Annem gözlerindeki minnet ve sevinç ifadesi ile bir bana bir çocuğa bakarak konuşuyordu. Yıllardır arkadaşsız kaldığımı göz önüne alırsak bir anda ortaya çıkan arkadaş annemi mutlu etmişti. Benim bu durumuma benden çok üzüldüğümü biliyordum. .Anne yüreğiydi sonuçta ben üzülsem o ağlardı.

"İzgi geçmiş olsun bugün seni okulda göremeyince bende notları getiriyim dedim eksik kalma diye "

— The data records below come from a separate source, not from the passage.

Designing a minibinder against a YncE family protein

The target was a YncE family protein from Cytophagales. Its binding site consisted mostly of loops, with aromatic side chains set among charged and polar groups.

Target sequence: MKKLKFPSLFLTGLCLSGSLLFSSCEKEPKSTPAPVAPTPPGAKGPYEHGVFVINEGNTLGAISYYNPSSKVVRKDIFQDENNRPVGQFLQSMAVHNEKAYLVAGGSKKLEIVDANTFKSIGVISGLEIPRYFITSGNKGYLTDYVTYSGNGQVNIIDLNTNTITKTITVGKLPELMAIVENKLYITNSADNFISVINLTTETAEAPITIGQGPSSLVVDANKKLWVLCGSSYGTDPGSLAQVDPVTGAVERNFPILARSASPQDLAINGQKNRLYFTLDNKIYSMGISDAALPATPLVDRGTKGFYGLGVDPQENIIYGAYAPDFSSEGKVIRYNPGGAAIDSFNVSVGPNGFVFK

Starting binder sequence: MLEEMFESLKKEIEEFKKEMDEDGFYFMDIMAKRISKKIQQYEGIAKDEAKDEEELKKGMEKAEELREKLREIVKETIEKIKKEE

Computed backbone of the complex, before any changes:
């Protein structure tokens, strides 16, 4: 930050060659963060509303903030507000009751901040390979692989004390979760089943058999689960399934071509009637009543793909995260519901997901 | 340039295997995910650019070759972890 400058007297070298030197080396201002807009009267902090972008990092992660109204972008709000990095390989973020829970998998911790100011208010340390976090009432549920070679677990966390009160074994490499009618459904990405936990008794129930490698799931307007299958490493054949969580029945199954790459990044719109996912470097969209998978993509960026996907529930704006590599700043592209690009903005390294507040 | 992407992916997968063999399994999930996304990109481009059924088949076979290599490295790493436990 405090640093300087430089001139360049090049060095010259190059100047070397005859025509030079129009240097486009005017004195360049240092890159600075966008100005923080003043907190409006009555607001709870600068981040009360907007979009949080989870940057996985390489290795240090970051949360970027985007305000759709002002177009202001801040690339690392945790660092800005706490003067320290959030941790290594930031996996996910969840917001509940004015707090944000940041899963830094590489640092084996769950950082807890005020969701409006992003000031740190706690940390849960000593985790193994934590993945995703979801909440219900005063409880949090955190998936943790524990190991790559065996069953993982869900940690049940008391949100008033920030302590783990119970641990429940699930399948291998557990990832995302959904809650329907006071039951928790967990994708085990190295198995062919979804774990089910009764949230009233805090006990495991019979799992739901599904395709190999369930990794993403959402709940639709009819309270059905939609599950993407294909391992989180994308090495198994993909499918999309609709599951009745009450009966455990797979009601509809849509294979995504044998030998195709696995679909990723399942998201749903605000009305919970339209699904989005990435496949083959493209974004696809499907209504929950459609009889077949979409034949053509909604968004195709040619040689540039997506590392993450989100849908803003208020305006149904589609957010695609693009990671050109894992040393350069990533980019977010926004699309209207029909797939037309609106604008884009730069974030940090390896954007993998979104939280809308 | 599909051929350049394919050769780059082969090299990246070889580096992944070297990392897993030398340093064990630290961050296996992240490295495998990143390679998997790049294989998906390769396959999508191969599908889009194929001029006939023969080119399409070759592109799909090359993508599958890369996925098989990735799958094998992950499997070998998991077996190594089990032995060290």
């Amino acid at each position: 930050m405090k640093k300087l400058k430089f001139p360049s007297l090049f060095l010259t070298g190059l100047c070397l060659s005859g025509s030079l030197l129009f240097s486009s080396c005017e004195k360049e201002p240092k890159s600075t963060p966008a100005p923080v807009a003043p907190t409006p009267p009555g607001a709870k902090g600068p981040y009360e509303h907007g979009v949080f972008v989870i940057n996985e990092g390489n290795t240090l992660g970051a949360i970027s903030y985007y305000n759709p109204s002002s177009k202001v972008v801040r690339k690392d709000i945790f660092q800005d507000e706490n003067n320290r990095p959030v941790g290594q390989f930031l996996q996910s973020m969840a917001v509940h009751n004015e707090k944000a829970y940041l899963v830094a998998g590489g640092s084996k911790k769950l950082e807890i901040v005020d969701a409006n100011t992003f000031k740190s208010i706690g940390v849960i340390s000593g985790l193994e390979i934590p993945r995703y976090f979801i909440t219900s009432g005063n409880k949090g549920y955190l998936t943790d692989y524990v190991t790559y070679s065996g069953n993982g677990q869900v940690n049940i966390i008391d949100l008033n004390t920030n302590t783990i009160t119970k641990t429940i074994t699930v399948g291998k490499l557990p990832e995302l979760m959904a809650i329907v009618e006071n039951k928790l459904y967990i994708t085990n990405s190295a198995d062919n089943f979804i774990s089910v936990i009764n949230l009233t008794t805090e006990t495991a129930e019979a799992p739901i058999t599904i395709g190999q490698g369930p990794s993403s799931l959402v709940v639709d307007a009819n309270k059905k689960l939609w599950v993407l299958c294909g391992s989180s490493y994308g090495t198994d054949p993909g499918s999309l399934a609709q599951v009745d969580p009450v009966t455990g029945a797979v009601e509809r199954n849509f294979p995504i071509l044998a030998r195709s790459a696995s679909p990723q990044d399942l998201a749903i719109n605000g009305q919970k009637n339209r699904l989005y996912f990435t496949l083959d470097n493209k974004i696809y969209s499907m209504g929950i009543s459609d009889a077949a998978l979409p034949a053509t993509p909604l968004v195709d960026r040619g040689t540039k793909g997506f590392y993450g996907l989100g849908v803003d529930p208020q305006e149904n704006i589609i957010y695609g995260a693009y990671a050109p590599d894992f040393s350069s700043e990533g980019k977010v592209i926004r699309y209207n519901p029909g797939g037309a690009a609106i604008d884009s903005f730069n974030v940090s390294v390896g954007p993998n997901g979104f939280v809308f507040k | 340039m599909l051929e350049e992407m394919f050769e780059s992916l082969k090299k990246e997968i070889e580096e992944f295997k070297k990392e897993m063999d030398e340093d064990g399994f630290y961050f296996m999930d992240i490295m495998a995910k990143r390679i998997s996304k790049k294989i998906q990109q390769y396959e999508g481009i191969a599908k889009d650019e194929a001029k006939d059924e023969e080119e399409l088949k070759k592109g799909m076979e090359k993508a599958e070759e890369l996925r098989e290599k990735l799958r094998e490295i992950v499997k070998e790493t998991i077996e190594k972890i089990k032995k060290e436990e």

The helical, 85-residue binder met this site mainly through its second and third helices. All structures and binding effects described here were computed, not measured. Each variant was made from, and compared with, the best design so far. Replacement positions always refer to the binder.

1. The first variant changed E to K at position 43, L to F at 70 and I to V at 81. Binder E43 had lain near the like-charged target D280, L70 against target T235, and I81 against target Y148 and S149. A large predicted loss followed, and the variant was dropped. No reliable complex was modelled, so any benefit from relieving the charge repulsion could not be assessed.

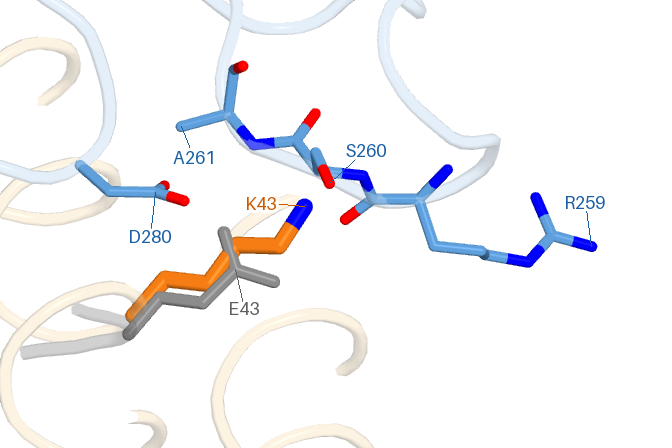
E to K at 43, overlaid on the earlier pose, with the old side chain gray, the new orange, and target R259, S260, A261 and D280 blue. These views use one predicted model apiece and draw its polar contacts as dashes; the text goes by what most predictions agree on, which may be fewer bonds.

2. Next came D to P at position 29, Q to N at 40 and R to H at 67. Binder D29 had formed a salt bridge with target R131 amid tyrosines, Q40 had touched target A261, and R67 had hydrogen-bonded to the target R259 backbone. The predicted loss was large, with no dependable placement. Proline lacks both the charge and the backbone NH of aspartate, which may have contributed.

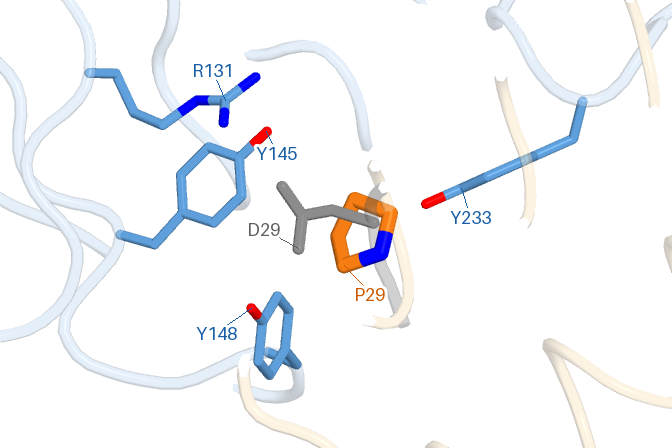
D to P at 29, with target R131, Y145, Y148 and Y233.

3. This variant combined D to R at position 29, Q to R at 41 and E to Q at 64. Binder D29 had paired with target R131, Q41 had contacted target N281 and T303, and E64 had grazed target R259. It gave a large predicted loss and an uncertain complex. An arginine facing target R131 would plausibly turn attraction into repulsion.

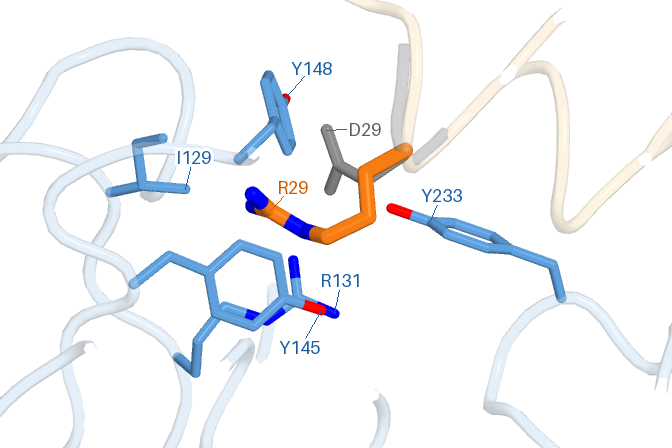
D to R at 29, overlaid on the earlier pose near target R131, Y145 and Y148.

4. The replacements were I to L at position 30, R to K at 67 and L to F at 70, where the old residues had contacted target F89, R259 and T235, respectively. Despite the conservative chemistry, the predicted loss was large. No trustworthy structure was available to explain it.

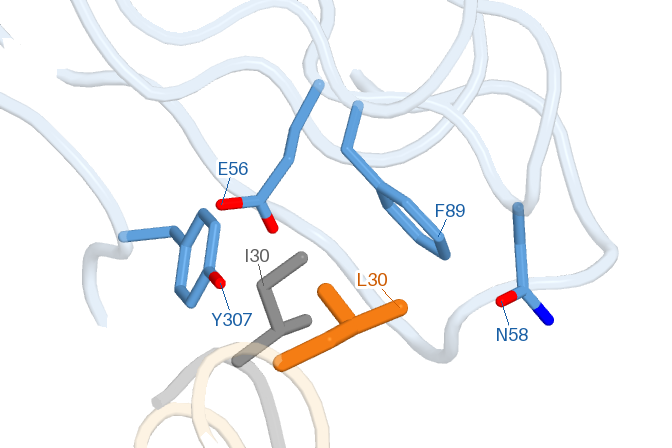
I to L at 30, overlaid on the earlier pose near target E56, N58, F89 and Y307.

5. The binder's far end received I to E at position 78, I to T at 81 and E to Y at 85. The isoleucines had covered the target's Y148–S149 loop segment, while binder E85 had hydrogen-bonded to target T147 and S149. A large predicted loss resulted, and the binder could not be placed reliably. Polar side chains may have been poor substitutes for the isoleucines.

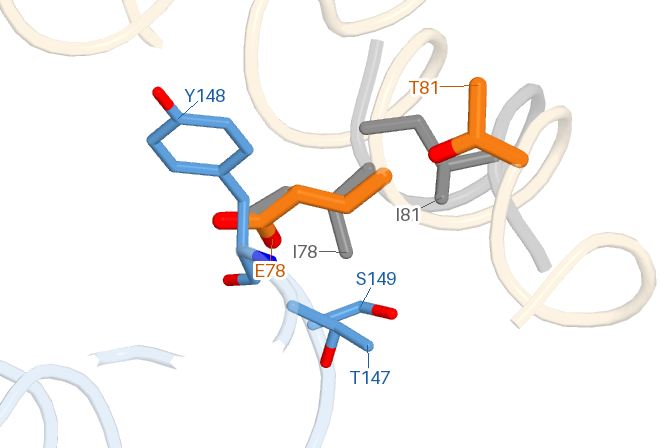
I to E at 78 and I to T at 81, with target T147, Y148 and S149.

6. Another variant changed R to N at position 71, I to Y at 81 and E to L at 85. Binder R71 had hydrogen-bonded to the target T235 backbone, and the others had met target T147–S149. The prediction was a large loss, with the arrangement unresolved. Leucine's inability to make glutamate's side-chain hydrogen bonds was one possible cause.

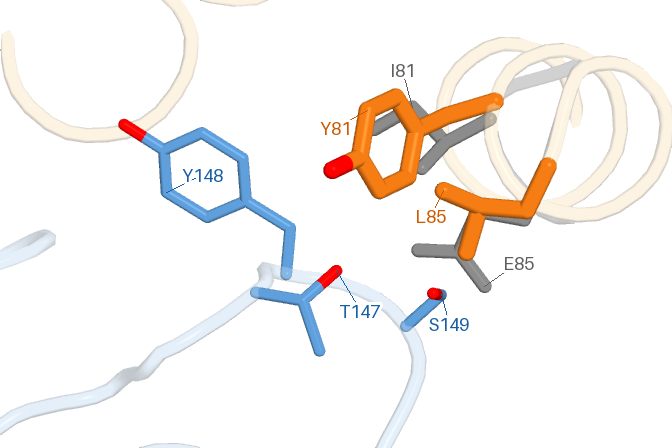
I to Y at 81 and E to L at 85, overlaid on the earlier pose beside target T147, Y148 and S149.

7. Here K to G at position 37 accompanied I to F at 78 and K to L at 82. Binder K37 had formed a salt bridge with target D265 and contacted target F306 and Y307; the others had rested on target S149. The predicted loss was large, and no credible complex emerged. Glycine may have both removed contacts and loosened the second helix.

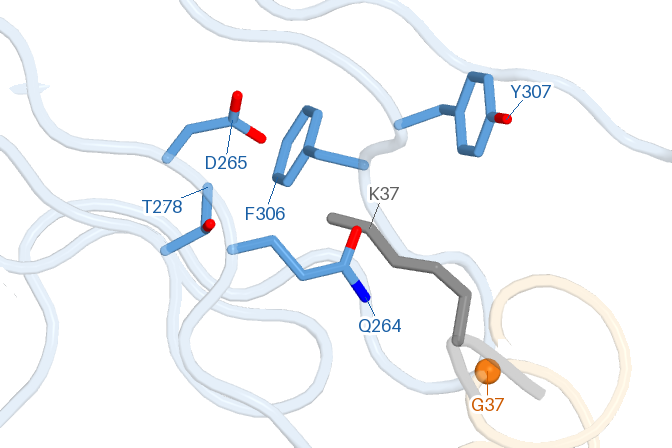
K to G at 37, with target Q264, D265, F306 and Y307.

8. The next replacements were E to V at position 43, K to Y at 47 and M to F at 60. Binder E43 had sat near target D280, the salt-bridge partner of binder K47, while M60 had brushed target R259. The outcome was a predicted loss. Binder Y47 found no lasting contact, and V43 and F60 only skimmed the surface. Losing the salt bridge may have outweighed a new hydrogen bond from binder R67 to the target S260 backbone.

İlim -sonunda öğrenebilmiştim çocuğun adını -elinde tuttuğu kağıtlarla yanıma gelip masanın üstüne koydu kağıtları. Kağıtları alıp baktığımda benim hiç bir dersimle alakası olmayan yazılar vardı. İyide bunlar benim notlarım değildi ki. İlim'e anlamayan gözlerle baktığımda sırıttı.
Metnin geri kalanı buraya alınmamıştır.